Task description
Copy each entry precisely as written, and do not carry over the pictures.

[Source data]
######

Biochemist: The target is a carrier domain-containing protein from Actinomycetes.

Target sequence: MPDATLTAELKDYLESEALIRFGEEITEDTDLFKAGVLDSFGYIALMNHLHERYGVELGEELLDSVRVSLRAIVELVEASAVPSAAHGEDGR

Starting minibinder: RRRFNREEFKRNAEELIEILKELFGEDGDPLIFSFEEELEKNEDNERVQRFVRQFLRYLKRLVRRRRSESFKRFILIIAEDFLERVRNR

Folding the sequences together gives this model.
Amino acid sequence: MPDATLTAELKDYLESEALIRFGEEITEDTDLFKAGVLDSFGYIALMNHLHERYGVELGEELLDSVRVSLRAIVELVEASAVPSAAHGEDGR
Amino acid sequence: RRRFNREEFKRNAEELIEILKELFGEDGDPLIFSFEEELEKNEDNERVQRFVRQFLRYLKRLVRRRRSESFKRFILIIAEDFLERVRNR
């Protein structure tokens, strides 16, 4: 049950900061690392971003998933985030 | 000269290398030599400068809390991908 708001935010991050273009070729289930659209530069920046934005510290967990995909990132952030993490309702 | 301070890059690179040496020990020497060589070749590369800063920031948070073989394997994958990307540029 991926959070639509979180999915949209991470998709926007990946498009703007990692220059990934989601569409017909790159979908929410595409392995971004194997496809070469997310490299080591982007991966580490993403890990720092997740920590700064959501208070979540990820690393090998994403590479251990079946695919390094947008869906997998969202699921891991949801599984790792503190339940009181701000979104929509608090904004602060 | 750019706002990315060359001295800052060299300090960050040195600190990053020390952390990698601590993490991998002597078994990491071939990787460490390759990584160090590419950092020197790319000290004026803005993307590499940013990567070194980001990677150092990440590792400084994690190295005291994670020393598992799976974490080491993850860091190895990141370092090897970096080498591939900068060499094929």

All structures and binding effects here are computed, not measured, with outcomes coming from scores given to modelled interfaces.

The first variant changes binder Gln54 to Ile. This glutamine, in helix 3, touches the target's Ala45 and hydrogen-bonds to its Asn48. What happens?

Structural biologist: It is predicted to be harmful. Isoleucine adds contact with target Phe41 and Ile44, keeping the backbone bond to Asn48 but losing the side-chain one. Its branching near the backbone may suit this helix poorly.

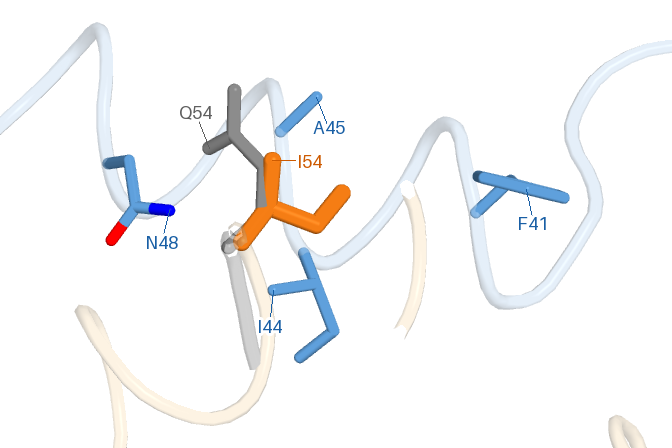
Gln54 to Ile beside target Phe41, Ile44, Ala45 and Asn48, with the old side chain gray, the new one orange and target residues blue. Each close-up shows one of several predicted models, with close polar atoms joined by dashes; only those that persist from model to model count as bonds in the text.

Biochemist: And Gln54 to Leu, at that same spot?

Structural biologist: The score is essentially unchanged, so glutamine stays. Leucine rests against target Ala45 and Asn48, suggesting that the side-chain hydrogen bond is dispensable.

######

Reply to the task
Biochemist: The target is a carrier domain-containing protein from Actinomycetes.

Target sequence: MPDATLTAELKDYLESEALIRFGEEITEDTDLFKAGVLDSFGYIALMNHLHERYGVELGEELLDSVRVSLRAIVELVEASAVPSAAHGEDGR

Starting minibinder: RRRFNREEFKRNAEELIEILKELFGEDGDPLIFSFEEELEKNEDNERVQRFVRQFLRYLKRLVRRRRSESFKRFILIIAEDFLERVRNR

Folding the sequences together gives this model.
Amino acid sequence: MPDATLTAELKDYLESEALIRFGEEITEDTDLFKAGVLDSFGYIALMNHLHERYGVELGEELLDSVRVSLRAIVELVEASAVPSAAHGEDGR
Amino acid sequence: RRRFNREEFKRNAEELIEILKELFGEDGDPLIFSFEEELEKNEDNERVQRFVRQFLRYLKRLVRRRRSESFKRFILIIAEDFLERVRNR
């Protein structure tokens, strides 16, 4: 049950900061690392971003998933985030 | 000269290398030599400068809390991908 708001935010991050273009070729289930659209530069920046934005510290967990995909990132952030993490309702 | 301070890059690179040496020990020497060589070749590369800063920031948070073989394997994958990307540029 991926959070639509979180999915949209991470998709926007990946498009703007990692220059990934989601569409017909790159979908929410595409392995971004194997496809070469997310490299080591982007991966580490993403890990720092997740920590700064959501208070979540990820690393090998994403590479251990079946695919390094947008869906997998969202699921891991949801599984790792503190339940009181701000979104929509608090904004602060 | 750019706002990315060359001295800052060299300090960050040195600190990053020390952390990698601590993490991998002597078994990491071939990787460490390759990584160090590419950092020197790319000290004026803005993307590499940013990567070194980001990677150092990440590792400084994690190295005291994670020393598992799976974490080491993850860091190895990141370092090897970096080498591939900068060499094929």

All structures and binding effects here are computed, not measured, with outcomes coming from scores given to modelled interfaces.

The first variant changes binder Gln54 to Ile. This glutamine, in helix 3, touches the target's Ala45 and hydrogen-bonds to its Asn48. What happens?

Structural biologist: It is predicted to be harmful. Isoleucine adds contact with target Phe41 and Ile44, keeping the backbone bond to Asn48 but losing the side-chain one. Its branching near the backbone may suit this helix poorly.

Gln54 to Ile beside target Phe41, Ile44, Ala45 and Asn48, with the old side chain gray, the new one orange and target residues blue. Each close-up shows one of several predicted models, with close polar atoms joined by dashes; only those that persist from model to model count as bonds in the text.

Biochemist: And Gln54 to Leu, at that same spot?

Structural biologist: The score is essentially unchanged, so glutamine stays. Leucine rests against target Ala45 and Asn48, suggesting that the side-chain hydrogen bond is dispensable.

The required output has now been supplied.